和癌症晚期的格斯共度的典型一天:
我大約中午去他家,這時他已經吃過早餐,也吐過早餐了。他坐著輪椅在大門口迎接我,他已不再是那個身材結實、英俊非凡、在互助小組盯著我看的男孩子了,但仍然帶著半個微笑,仍然叼著沒點燃的煙,他的藍眼睛仍然明亮生動。

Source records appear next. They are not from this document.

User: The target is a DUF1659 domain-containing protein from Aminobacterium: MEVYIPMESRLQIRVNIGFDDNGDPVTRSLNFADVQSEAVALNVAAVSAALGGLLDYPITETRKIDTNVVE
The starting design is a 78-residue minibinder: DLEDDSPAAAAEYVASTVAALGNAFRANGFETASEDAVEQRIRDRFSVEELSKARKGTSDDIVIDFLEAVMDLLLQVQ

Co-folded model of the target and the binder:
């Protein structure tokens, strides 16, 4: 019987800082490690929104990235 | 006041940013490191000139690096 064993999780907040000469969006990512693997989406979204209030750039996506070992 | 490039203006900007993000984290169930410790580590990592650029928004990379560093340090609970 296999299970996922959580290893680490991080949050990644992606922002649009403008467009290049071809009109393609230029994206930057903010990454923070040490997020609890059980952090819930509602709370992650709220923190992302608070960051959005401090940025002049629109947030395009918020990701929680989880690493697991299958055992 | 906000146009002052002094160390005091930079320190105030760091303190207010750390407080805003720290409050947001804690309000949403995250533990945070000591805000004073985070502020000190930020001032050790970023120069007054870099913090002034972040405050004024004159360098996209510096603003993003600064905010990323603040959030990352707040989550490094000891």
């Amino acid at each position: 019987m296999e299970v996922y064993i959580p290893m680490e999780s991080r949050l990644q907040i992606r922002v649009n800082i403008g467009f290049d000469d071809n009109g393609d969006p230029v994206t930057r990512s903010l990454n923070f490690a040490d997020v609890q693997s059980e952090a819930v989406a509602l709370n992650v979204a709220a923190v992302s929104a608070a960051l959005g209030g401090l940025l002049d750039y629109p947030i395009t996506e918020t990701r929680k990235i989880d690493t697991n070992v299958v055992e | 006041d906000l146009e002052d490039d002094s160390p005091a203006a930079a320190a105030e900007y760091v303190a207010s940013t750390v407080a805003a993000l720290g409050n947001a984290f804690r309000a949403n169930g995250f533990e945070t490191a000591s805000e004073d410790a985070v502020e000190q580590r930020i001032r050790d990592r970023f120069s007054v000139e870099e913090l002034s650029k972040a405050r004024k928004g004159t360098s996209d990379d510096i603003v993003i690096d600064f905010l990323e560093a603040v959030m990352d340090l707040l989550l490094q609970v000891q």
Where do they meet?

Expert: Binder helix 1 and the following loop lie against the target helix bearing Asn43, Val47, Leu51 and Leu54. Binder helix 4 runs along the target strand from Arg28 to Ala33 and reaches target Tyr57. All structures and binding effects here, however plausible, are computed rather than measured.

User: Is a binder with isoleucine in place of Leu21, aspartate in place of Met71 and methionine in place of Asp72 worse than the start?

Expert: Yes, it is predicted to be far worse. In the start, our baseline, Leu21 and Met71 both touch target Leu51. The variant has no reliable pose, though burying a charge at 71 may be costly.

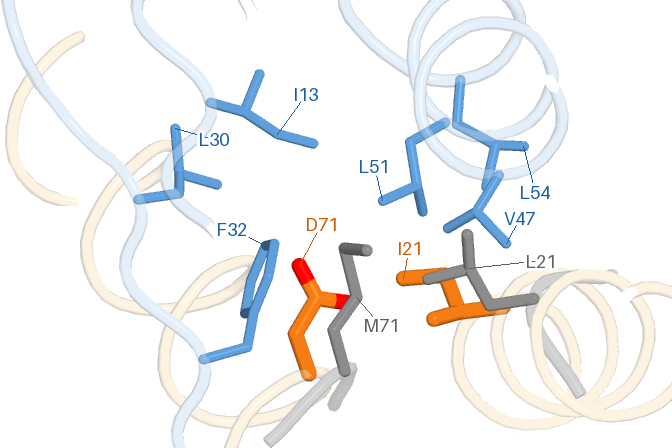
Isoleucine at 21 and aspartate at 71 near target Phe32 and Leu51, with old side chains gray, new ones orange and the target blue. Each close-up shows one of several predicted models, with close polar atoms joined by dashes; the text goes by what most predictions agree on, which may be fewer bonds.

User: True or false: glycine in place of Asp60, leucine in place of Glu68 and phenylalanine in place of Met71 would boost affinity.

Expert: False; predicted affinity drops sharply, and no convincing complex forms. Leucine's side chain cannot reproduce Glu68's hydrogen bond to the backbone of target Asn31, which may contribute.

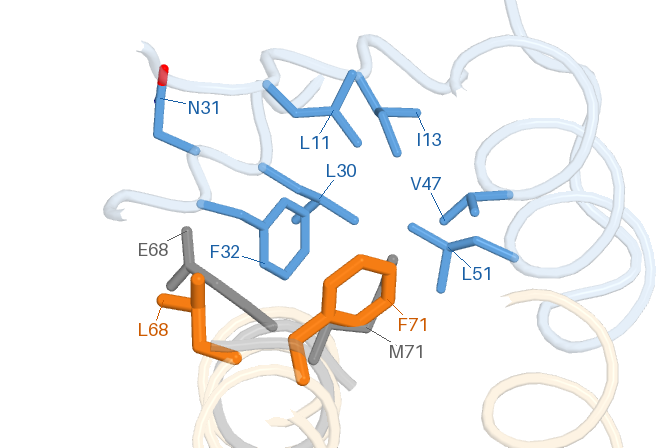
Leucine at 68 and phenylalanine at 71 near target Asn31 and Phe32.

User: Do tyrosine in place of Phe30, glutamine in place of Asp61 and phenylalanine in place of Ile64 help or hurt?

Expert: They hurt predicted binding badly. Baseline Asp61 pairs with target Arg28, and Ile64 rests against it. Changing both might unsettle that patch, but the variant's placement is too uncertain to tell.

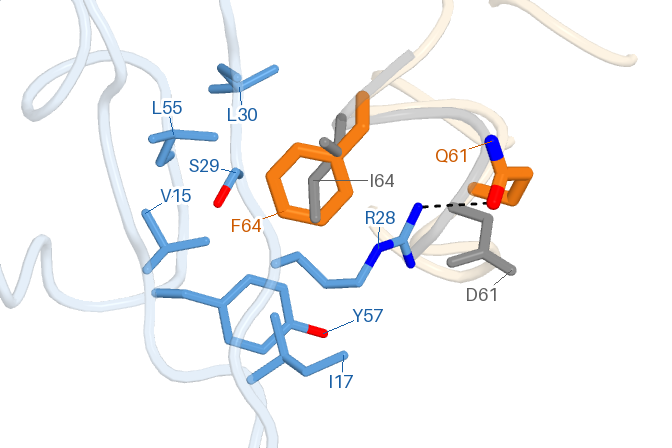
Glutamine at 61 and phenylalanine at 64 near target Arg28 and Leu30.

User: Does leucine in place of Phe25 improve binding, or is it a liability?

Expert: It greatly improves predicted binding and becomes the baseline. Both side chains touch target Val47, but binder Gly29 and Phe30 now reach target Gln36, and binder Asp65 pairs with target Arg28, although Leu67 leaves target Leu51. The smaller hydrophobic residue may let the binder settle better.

我們和他父母一起在餐廳吃午飯。花生醬果凍三明治和昨晚剩的蘆筍。格斯沒吃。我問他感覺怎麼樣。
「好極了,」他說,「你呢?」
「不壞。你昨晚做什麼了?」
「我睡了好久。我想給你寫個續集的,海蓁·格蕾絲,但我就是一直都他媽那麼累。」
「你可以講給我聽啊。」我說。
「好吧,我仍然堅持前範·豪滕時代我對於荷蘭鬱金香老爹的分析。不是個騙子,但也沒有他故意讓人以為的那麼有錢。」
「安娜的媽媽怎麼樣了呢?」
「關於她還沒有最後決定呢。耐心點,螞蚱小姐。」奧古斯塔斯微微一笑。他父母一直安靜地看著他,分毫也不願挪開視線,好像他們想趁「格斯·沃特斯演出季」還沒結束之前盡情欣賞。「有時候我夢見我在寫回憶錄。回憶錄正是我所需要的,能讓我留在熱愛我的公眾的心裡,永誌不忘。」
「你都有我了,幹嗎還需要熱愛你的公眾?」我問。
「海蓁·格蕾絲,如果你像我一樣有吸引人的外貌和人格魅力,讓認識的人鍾情於你不是什麼難事。但讓陌生人也愛你……那可是有訣竅的。」
我翻了個白眼。
吃完午飯,我們出門到後院去。他的身體還可以,足以自己開動輪椅,過門檻的時候還使了個小小的前輪離地平衡特技。就算到了這時候,他的運動員素質還在,協調性和敏捷的反應能力還在,大量的麻醉藥物也無法完全掩蓋。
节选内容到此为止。